[Source records]
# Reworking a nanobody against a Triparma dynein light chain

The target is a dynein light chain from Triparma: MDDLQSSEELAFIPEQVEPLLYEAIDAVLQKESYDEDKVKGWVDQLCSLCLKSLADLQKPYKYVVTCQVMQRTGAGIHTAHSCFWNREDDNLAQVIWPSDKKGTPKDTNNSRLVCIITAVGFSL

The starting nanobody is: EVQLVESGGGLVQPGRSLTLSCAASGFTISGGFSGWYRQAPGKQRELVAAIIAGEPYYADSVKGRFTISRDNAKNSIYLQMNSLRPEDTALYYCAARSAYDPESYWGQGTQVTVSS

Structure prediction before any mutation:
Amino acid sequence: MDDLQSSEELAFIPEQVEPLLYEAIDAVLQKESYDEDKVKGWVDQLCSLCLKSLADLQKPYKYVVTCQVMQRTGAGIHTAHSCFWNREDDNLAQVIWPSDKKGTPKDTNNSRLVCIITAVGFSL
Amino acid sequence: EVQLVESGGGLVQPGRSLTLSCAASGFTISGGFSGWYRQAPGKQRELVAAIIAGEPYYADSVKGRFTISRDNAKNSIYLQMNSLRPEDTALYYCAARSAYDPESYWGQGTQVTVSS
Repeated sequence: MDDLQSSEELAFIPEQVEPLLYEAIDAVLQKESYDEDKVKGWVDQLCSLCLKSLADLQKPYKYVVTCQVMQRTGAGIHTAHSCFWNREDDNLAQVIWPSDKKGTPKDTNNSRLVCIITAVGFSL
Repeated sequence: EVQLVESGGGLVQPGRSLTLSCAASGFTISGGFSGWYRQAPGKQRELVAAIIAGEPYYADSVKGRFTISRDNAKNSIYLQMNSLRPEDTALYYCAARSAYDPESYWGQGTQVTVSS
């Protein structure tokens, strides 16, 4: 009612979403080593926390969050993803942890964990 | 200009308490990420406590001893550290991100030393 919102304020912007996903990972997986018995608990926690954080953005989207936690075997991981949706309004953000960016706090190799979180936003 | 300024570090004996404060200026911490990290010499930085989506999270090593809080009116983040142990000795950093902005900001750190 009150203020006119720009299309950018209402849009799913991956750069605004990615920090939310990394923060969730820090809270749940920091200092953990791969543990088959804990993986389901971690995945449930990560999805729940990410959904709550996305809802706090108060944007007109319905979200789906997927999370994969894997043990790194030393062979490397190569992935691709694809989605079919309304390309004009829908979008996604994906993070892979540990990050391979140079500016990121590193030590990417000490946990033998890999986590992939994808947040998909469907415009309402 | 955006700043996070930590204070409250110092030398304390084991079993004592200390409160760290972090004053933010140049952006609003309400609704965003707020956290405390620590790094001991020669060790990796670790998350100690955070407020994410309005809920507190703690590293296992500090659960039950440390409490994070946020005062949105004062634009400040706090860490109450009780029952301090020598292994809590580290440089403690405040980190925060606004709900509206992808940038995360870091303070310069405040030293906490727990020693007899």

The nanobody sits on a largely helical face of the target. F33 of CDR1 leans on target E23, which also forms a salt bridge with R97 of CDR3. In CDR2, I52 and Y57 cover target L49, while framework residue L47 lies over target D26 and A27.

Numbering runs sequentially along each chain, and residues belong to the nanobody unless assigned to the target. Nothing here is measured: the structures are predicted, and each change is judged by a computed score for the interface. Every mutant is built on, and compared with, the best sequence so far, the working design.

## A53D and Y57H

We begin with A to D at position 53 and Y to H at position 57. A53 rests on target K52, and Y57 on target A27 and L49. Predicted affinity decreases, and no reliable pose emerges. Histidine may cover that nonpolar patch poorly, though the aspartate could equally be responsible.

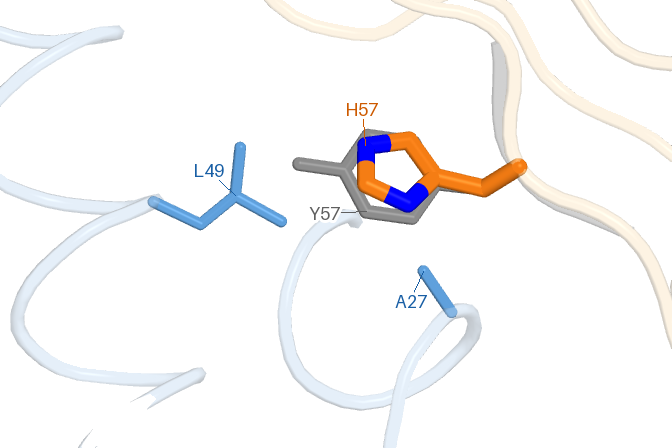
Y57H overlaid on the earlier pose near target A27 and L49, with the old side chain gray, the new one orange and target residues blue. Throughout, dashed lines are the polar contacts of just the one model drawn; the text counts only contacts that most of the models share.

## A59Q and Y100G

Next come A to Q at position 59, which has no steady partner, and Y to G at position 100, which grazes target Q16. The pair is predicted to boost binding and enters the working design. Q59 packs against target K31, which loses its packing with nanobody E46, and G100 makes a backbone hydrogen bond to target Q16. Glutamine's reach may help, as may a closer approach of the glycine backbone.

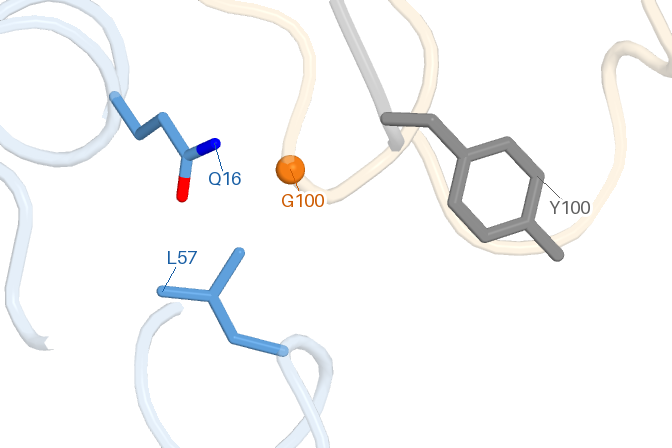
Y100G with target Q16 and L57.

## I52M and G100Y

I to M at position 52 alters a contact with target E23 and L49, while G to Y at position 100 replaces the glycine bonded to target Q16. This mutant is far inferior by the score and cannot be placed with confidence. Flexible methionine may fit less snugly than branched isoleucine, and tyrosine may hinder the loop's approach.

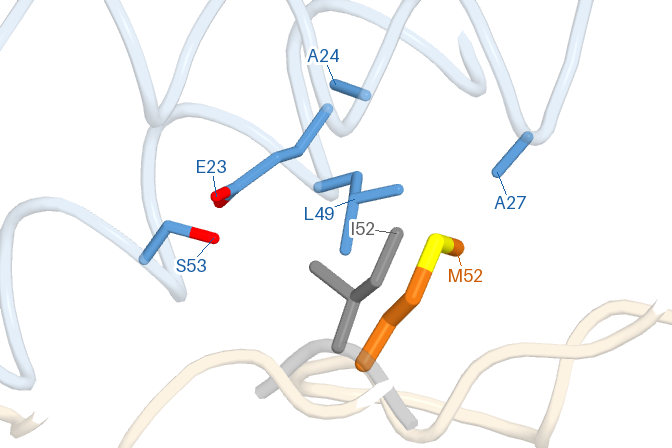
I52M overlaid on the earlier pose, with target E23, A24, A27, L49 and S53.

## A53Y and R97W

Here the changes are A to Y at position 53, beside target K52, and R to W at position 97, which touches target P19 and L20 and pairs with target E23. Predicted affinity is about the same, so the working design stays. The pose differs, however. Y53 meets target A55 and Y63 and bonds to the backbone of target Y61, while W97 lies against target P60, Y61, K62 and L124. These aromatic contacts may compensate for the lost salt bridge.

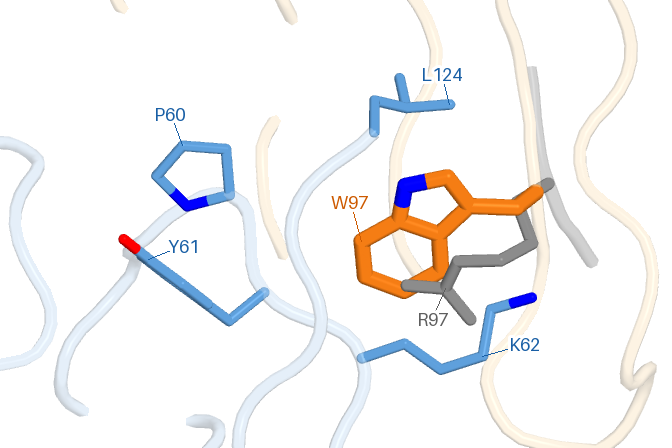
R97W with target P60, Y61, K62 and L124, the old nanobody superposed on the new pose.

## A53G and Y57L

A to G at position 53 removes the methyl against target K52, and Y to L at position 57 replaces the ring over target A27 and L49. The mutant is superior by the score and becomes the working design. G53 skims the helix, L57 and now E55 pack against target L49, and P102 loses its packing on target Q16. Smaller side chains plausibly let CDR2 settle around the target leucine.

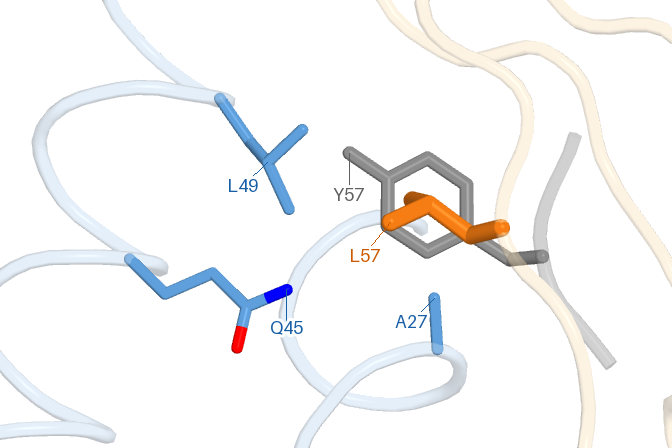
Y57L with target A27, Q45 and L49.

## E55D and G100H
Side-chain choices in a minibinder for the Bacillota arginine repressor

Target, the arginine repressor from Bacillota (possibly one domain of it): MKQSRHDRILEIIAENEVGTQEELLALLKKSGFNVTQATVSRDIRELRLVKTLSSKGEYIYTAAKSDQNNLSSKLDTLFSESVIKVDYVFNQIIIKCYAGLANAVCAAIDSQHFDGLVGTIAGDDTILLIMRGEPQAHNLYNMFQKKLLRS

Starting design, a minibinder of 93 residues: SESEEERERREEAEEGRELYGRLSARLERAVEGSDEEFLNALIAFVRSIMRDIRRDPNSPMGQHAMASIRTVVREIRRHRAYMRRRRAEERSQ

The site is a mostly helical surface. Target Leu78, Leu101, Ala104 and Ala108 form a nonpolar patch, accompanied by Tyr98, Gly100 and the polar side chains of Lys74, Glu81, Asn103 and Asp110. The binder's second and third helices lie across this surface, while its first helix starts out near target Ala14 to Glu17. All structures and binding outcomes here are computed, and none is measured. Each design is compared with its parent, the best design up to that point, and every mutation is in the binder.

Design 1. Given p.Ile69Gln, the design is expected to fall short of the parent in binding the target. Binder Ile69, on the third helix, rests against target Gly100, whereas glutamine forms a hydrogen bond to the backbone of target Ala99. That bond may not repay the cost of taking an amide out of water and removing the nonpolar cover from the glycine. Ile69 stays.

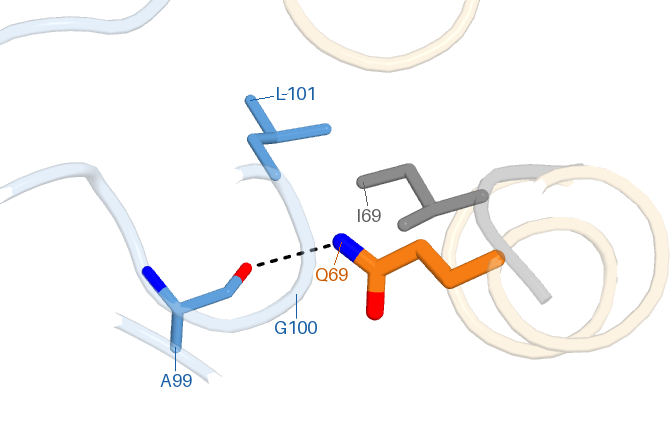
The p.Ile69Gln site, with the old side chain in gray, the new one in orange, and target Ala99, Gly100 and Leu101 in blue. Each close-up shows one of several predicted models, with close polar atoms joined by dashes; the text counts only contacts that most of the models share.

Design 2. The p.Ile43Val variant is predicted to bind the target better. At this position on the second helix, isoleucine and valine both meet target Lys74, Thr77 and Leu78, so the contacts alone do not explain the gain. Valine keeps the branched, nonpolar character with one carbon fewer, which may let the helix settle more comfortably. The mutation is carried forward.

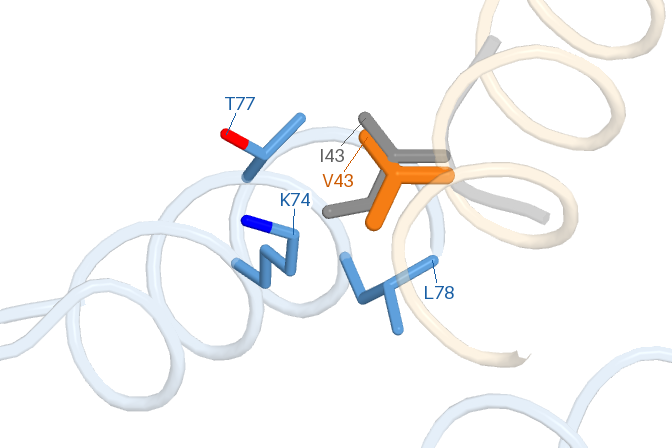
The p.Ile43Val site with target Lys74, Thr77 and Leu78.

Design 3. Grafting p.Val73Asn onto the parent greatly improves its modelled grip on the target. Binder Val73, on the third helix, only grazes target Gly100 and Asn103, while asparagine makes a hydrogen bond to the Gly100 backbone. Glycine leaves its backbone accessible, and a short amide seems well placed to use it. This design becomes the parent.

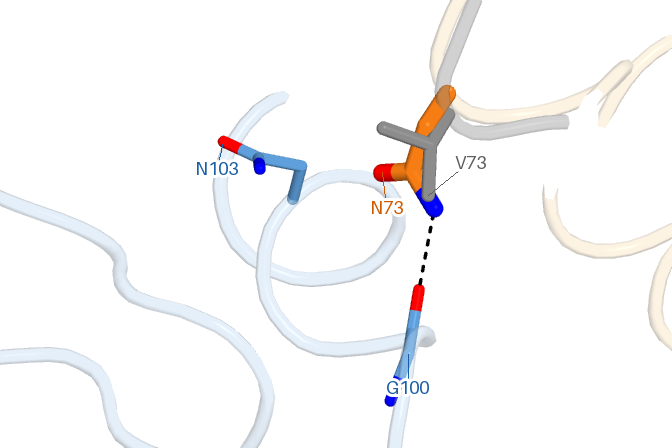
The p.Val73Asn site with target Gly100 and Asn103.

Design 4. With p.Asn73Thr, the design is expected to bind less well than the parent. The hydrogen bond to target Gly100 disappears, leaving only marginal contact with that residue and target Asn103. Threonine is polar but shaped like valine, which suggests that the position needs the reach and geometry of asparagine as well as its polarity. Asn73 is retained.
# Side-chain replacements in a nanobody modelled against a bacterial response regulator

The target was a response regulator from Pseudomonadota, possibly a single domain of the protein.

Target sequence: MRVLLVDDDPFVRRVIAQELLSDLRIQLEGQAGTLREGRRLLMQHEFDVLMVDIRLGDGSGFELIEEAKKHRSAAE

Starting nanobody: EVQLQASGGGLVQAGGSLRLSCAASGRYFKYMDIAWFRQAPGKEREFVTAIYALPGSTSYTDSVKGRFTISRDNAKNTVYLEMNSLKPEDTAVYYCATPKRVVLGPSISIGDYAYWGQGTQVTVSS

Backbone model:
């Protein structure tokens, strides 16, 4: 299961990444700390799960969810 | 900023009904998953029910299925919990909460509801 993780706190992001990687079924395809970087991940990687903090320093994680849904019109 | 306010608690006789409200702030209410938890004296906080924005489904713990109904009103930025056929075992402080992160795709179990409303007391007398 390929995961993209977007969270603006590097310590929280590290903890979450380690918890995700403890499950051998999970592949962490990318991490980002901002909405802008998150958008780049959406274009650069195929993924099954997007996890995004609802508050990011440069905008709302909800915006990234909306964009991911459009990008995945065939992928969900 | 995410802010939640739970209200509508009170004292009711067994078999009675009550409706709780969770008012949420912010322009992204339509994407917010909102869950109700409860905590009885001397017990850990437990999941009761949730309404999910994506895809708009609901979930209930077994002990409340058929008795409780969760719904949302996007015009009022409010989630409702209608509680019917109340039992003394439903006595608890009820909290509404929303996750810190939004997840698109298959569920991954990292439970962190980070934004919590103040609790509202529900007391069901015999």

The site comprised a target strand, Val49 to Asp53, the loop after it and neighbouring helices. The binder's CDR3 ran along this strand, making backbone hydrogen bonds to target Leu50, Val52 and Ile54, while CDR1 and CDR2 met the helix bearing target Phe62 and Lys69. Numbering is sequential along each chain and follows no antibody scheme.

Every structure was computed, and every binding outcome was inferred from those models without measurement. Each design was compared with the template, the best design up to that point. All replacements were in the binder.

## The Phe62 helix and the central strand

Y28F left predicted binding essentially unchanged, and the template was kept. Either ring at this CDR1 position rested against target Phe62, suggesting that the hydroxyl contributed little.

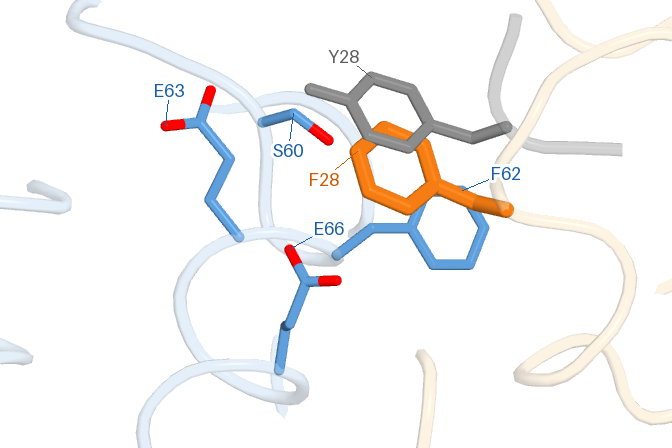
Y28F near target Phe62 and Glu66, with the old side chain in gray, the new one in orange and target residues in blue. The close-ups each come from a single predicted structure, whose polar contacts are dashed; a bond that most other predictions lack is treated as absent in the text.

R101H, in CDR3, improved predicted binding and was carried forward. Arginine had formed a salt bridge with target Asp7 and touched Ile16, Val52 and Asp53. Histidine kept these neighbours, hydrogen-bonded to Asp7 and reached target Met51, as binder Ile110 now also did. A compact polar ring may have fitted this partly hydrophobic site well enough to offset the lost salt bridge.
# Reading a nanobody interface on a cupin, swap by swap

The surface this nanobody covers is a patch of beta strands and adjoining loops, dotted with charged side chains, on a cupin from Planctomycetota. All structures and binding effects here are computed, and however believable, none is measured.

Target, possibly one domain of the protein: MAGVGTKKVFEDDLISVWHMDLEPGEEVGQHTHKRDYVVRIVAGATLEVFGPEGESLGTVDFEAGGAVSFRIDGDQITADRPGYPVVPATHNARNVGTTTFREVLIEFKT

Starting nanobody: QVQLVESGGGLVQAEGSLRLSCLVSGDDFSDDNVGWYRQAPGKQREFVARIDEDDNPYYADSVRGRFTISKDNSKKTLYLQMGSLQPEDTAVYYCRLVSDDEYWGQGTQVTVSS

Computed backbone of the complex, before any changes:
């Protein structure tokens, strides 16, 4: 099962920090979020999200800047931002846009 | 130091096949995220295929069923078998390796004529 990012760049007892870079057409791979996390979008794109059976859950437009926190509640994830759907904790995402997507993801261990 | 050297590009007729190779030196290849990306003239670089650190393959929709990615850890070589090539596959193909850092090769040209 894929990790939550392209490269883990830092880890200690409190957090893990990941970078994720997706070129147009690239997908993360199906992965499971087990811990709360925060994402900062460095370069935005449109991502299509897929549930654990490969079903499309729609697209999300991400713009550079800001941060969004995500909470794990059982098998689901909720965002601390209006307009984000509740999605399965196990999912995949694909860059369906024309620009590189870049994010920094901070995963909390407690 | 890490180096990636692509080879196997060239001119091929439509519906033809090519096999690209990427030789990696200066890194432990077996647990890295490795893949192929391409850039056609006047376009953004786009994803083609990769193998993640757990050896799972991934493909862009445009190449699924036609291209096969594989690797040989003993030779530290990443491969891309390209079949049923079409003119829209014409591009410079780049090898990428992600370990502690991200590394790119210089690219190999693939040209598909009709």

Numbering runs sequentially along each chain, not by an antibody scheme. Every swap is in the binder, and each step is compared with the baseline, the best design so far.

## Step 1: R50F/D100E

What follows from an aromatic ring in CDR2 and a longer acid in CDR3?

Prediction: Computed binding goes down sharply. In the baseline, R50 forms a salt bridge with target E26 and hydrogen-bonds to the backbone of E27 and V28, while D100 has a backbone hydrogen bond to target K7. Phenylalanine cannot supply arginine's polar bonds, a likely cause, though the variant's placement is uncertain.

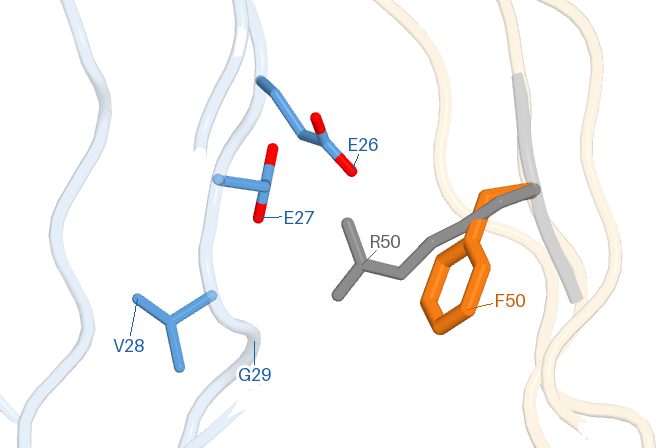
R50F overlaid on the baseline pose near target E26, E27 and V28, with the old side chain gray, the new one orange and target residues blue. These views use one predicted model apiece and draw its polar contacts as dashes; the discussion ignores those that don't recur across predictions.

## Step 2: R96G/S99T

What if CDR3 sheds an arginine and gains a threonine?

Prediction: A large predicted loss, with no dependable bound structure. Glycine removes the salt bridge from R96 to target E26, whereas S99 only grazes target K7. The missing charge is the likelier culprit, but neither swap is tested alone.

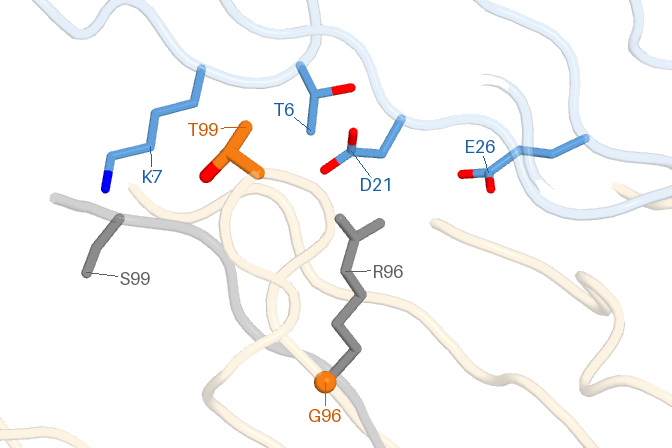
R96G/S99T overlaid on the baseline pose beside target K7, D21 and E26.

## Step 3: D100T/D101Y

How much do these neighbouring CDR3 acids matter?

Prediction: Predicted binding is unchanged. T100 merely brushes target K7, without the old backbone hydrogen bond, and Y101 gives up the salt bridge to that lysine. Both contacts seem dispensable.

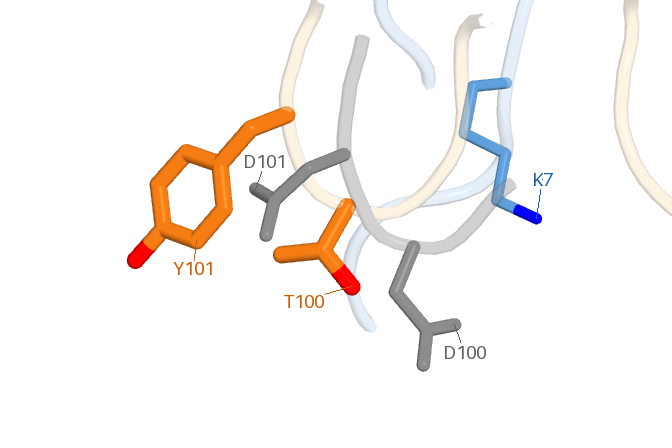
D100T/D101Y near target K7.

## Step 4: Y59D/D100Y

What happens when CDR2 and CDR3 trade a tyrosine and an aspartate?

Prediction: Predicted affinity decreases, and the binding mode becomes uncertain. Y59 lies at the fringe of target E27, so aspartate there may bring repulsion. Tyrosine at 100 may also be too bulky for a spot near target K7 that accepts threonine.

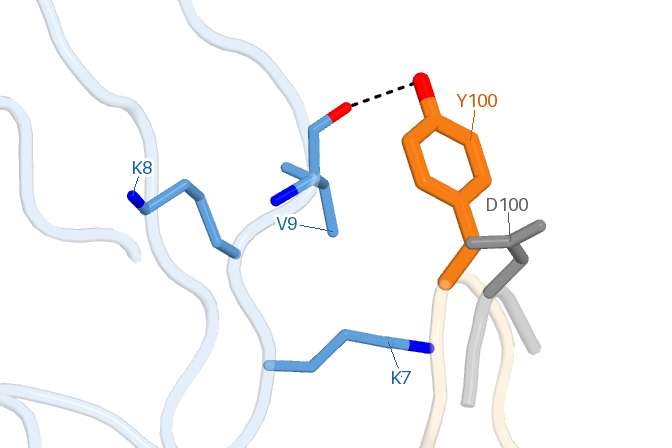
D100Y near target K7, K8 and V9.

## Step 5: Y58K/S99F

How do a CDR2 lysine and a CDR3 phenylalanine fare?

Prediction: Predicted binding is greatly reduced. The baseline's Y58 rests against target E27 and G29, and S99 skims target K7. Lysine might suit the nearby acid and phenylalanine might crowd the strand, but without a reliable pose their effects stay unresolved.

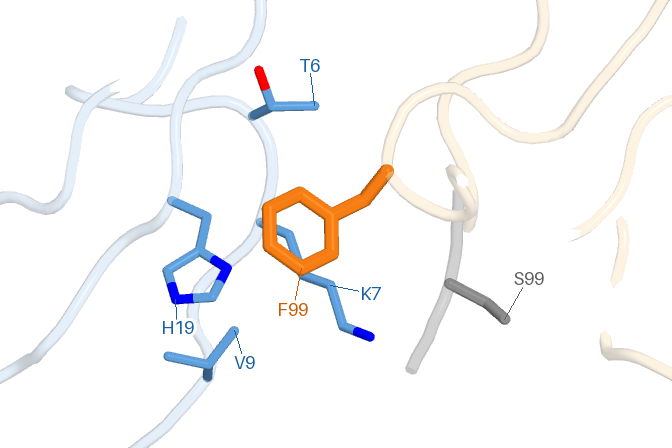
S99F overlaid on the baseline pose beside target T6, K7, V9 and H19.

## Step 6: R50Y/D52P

__WHAT THE EXERCISE ASKS__
Could you repeat exactly the lines above from the line with "The nanobody sits" up to and including the line with "We begin with", and only those?

__EXERCISE RESULT__
The nanobody sits on a largely helical face of the target. F33 of CDR1 leans on target E23, which also forms a salt bridge with R97 of CDR3. In CDR2, I52 and Y57 cover target L49, while framework residue L47 lies over target D26 and A27.

Numbering runs sequentially along each chain, and residues belong to the nanobody unless assigned to the target. Nothing here is measured: the structures are predicted, and each change is judged by a computed score for the interface. Every mutant is built on, and compared with, the best sequence so far, the working design.

## A53D and Y57H

We begin with A to D at position 53 and Y to H at position 57. A53 rests on target K52, and Y57 on target A27 and L49. Predicted affinity decreases, and no reliable pose emerges. Histidine may cover that nonpolar patch poorly, though the aspartate could equally be responsible.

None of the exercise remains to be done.